What is needed is an exact repeat of the lines from the line containing "E14K overlaid on" through the final line of the entries below, and nothing else.
━━━ Dataset excerpts
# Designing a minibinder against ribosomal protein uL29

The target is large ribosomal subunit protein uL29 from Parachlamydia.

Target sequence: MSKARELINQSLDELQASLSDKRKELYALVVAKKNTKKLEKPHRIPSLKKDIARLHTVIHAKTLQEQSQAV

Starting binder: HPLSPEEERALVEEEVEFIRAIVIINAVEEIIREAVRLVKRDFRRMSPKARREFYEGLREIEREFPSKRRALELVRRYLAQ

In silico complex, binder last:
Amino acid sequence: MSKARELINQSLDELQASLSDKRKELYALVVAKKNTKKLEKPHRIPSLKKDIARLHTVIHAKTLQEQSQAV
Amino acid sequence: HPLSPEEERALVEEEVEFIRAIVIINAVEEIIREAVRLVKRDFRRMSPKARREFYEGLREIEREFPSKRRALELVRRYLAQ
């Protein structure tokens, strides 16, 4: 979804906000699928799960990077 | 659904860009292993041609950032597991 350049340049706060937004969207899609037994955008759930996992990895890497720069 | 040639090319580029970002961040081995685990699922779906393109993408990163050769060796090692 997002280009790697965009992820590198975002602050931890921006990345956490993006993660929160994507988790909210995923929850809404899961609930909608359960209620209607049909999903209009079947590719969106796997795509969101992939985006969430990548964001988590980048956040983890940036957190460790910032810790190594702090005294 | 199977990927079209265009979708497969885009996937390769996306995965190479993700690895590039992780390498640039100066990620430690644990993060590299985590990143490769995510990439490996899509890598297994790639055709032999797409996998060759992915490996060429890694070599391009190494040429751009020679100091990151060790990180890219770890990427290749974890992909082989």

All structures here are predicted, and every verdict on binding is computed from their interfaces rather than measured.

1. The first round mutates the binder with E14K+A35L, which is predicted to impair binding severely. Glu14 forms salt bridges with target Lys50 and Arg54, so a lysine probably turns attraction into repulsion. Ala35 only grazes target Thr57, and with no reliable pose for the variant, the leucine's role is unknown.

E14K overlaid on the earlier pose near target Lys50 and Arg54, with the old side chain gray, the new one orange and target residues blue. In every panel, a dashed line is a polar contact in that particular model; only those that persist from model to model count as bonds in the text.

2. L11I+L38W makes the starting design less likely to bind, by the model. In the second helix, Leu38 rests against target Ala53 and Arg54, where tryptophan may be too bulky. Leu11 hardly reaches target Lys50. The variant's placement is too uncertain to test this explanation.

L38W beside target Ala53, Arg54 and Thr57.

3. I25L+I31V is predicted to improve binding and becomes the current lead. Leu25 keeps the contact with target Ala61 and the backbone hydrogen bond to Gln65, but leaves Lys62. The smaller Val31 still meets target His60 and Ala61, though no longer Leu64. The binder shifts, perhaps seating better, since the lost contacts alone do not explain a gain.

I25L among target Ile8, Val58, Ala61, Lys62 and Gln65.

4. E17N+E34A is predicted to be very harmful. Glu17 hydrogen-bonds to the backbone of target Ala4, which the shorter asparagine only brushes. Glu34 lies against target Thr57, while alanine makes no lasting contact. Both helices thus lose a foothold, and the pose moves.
━━━━━━
*Exercise answer*.
E14K overlaid on the earlier pose near target Lys50 and Arg54, with the old side chain gray, the new one orange and target residues blue. In every panel, a dashed line is a polar contact in that particular model; only those that persist from model to model count as bonds in the text.

2. L11I+L38W makes the starting design less likely to bind, by the model. In the second helix, Leu38 rests against target Ala53 and Arg54, where tryptophan may be too bulky. Leu11 hardly reaches target Lys50. The variant's placement is too uncertain to test this explanation.

L38W beside target Ala53, Arg54 and Thr57.

3. I25L+I31V is predicted to improve binding and becomes the current lead. Leu25 keeps the contact with target Ala61 and the backbone hydrogen bond to Gln65, but leaves Lys62. The smaller Val31 still meets target His60 and Ala61, though no longer Leu64. The binder shifts, perhaps seating better, since the lost contacts alone do not explain a gain.

I25L among target Ile8, Val58, Ala61, Lys62 and Gln65.

4. E17N+E34A is predicted to be very harmful. Glu17 hydrogen-bonds to the backbone of target Ala4, which the shorter asparagine only brushes. Glu34 lies against target Thr57, while alanine makes no lasting contact. Both helices thus lose a foothold, and the pose moves.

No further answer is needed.